(Records contained in a dataset)
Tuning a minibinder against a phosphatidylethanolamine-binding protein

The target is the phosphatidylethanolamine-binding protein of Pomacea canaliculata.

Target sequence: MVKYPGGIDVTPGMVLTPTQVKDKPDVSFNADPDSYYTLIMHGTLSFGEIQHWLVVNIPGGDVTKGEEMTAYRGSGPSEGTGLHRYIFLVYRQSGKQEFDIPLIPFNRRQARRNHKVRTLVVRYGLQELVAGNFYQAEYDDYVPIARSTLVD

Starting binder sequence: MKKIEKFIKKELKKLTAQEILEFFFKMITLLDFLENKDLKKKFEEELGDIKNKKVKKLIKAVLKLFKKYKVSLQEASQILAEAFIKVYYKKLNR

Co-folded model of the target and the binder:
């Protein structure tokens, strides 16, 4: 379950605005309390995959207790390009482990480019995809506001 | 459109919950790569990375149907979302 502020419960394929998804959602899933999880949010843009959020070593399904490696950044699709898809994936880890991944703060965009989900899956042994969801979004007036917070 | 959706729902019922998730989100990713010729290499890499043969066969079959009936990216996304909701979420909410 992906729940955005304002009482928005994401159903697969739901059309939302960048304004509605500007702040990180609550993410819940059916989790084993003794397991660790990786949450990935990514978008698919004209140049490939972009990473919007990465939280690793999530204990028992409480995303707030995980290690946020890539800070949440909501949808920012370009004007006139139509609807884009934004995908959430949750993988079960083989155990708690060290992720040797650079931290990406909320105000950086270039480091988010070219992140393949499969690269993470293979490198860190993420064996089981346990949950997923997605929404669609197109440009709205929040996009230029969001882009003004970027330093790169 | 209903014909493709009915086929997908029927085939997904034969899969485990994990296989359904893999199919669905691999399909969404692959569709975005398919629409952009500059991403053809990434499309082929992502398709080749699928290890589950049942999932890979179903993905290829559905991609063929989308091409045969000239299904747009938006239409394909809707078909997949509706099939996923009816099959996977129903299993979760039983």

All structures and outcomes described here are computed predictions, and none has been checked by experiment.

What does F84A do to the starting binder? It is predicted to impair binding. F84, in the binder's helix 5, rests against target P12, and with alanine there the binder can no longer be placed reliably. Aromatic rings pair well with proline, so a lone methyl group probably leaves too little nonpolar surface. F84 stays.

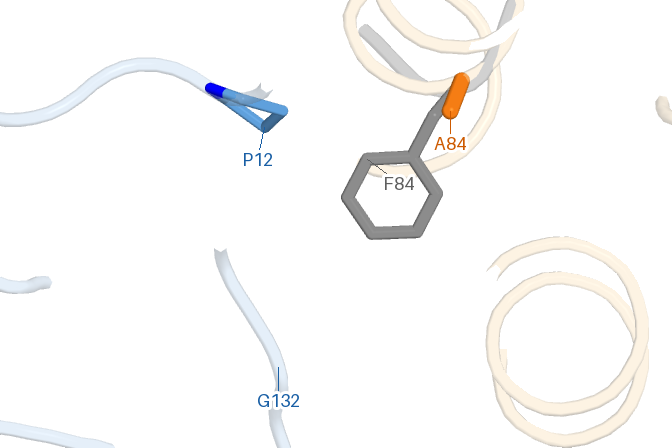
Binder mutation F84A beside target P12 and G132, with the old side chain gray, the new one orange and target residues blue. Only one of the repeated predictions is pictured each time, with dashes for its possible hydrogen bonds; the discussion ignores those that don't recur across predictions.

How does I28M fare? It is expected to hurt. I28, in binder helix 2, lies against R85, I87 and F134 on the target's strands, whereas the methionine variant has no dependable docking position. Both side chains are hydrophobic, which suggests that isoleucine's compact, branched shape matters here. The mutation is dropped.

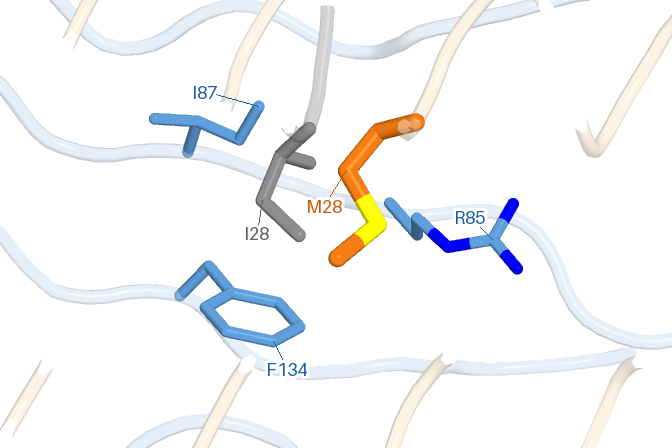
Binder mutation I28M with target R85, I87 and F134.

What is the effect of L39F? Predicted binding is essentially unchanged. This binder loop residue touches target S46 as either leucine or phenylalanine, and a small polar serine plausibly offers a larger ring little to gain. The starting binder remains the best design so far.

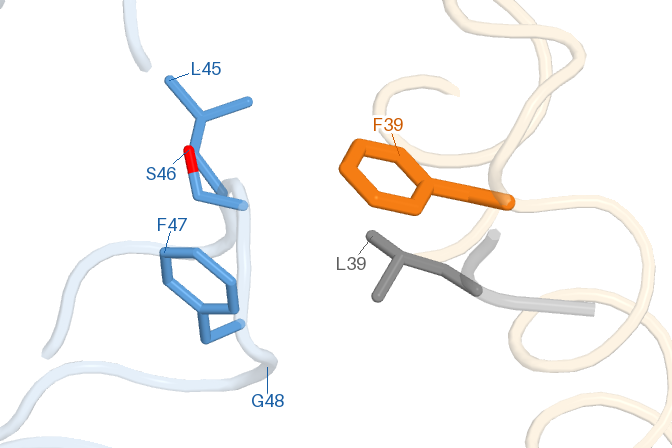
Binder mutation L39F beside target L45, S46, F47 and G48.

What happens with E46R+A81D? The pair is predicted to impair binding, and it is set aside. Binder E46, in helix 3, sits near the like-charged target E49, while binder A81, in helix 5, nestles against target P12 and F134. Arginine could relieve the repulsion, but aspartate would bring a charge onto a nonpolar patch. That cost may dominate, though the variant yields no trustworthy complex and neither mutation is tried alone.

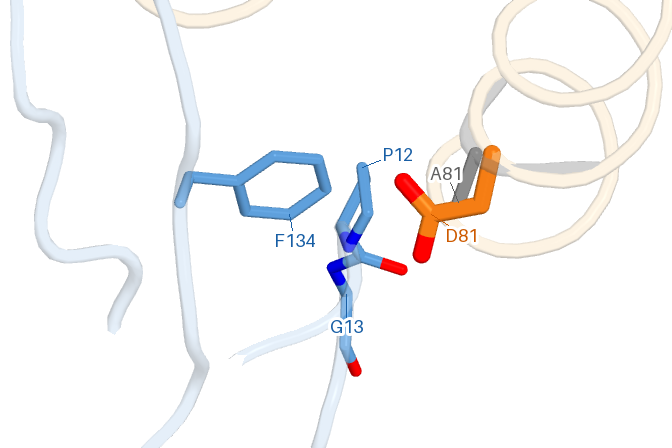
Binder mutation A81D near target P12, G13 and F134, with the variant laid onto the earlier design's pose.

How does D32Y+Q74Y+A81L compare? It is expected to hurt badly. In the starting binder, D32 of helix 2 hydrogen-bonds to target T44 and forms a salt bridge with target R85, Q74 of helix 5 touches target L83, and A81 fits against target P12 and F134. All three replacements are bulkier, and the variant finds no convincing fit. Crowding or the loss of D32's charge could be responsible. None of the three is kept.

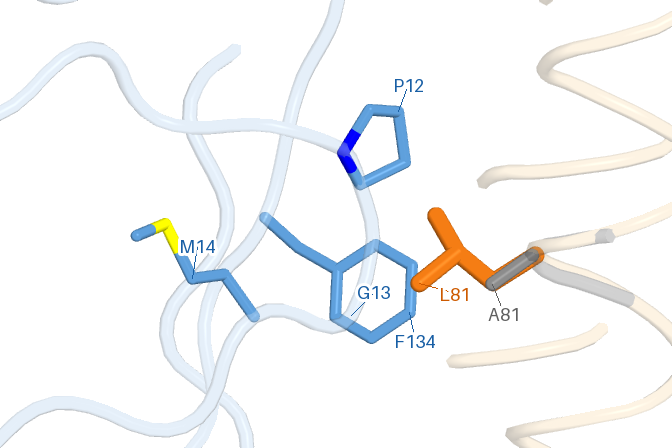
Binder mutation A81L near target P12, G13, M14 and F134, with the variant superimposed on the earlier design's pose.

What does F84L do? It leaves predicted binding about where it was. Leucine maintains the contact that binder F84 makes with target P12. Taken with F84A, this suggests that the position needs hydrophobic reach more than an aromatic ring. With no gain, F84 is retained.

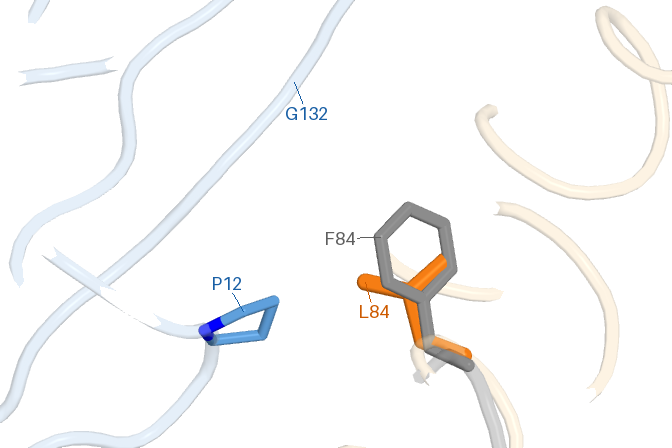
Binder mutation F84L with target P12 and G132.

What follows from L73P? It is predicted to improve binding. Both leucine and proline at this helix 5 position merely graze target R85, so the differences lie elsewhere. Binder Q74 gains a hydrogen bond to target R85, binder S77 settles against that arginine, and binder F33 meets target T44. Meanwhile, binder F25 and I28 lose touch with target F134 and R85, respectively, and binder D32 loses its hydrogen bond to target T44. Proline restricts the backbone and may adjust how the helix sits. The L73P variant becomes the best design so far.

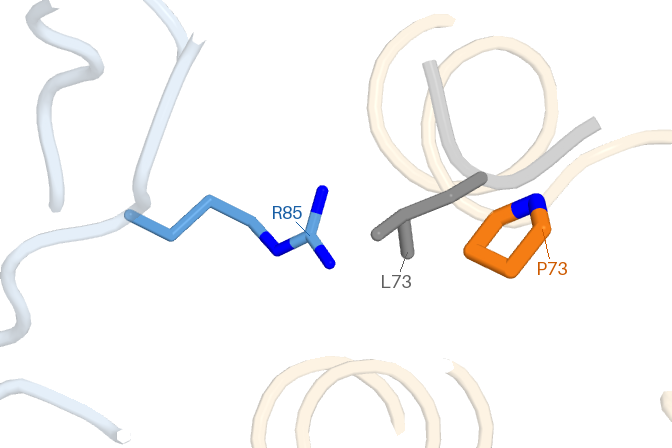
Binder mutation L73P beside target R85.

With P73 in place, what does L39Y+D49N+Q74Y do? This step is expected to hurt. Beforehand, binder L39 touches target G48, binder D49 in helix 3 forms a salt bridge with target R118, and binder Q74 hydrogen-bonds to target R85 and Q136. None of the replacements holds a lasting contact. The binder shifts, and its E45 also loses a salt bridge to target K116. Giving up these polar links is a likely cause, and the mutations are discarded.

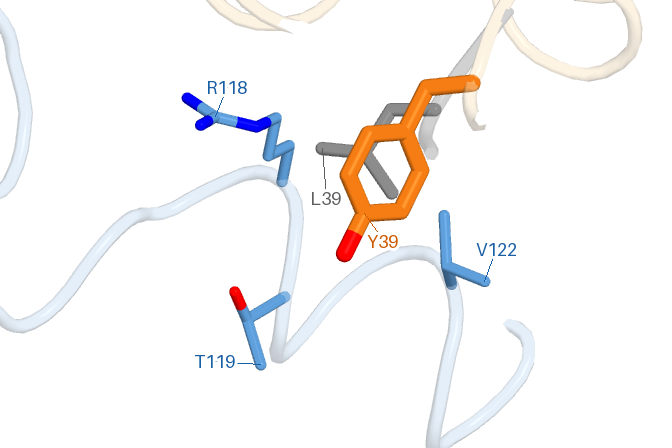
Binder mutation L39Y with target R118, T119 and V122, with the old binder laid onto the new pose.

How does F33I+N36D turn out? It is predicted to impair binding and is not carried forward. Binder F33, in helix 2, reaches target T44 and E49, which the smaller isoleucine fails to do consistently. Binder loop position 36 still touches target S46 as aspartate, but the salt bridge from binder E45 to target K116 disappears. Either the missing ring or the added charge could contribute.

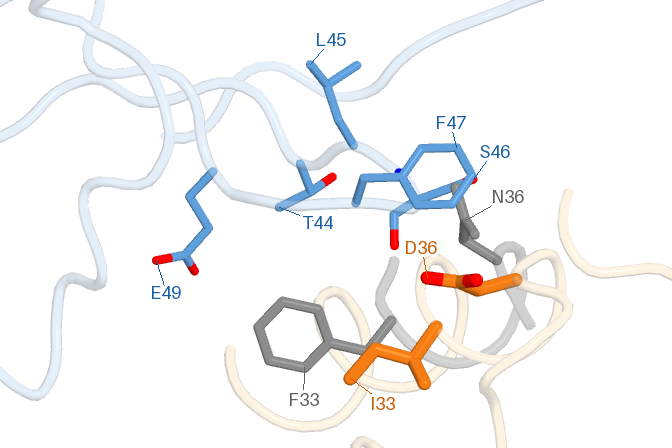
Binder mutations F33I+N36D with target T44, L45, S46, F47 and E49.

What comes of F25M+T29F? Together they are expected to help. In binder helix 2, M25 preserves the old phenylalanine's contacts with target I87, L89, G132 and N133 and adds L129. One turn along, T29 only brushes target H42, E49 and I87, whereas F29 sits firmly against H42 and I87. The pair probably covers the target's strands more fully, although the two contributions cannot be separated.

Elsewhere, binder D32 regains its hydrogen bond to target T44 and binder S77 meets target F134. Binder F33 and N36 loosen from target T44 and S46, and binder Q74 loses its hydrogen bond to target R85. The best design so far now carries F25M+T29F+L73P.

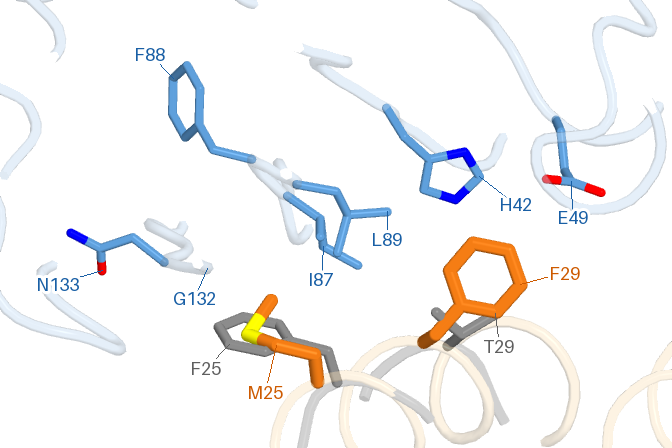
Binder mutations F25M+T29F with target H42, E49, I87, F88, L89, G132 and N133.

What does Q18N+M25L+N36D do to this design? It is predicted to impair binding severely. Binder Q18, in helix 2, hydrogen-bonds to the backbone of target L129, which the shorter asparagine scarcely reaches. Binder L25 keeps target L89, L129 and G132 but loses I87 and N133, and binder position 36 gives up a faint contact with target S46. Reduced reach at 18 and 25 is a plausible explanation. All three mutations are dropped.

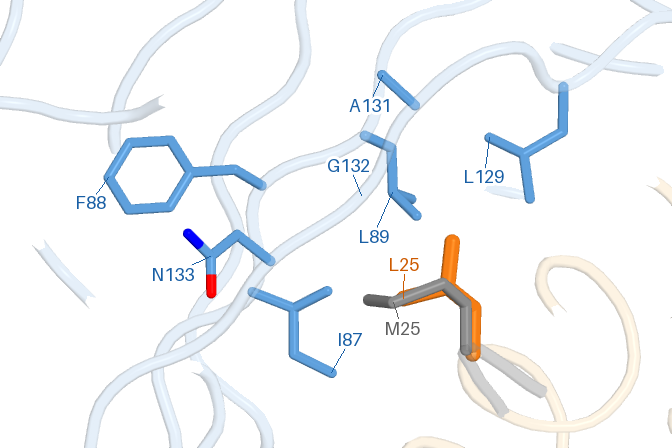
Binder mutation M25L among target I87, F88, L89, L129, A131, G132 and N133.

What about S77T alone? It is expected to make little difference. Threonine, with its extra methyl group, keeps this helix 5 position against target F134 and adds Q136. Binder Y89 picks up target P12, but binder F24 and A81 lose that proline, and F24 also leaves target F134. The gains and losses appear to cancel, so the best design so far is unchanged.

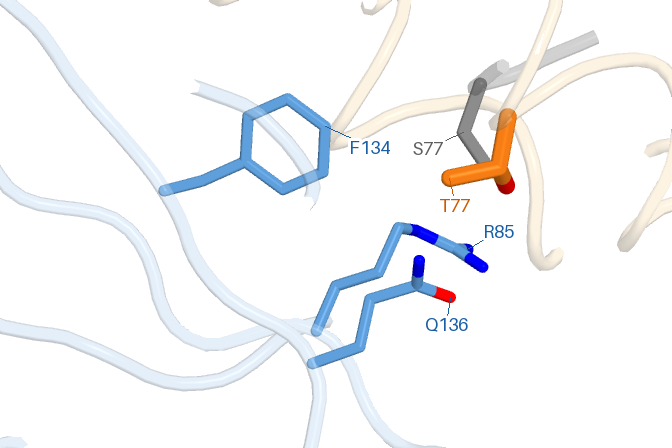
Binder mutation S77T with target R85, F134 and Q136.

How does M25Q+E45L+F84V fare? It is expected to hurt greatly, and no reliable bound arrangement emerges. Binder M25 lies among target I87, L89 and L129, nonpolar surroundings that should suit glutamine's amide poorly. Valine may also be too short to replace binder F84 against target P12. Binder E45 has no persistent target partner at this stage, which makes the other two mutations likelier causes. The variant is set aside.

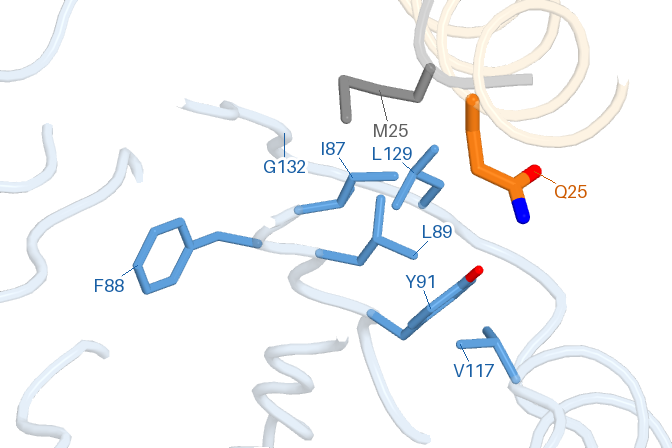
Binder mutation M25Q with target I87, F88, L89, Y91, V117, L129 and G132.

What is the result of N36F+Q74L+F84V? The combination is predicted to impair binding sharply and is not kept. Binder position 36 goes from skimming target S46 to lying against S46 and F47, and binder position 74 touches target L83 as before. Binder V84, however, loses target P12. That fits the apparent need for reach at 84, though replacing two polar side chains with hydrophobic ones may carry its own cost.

:: Activity ::
What to print is the stretch of entries from the line with "What does F84L" up to and including the line with "Binder mutation L73P beside target R85.". Please print it exactly and leave out the pictures.

:: Solution for this exercise ::
What does F84L do? It leaves predicted binding about where it was. Leucine maintains the contact that binder F84 makes with target P12. Taken with F84A, this suggests that the position needs hydrophobic reach more than an aromatic ring. With no gain, F84 is retained.

Binder mutation F84L with target P12 and G132.

What follows from L73P? It is predicted to improve binding. Both leucine and proline at this helix 5 position merely graze target R85, so the differences lie elsewhere. Binder Q74 gains a hydrogen bond to target R85, binder S77 settles against that arginine, and binder F33 meets target T44. Meanwhile, binder F25 and I28 lose touch with target F134 and R85, respectively, and binder D32 loses its hydrogen bond to target T44. Proline restricts the backbone and may adjust how the helix sits. The L73P variant becomes the best design so far.

Binder mutation L73P beside target R85.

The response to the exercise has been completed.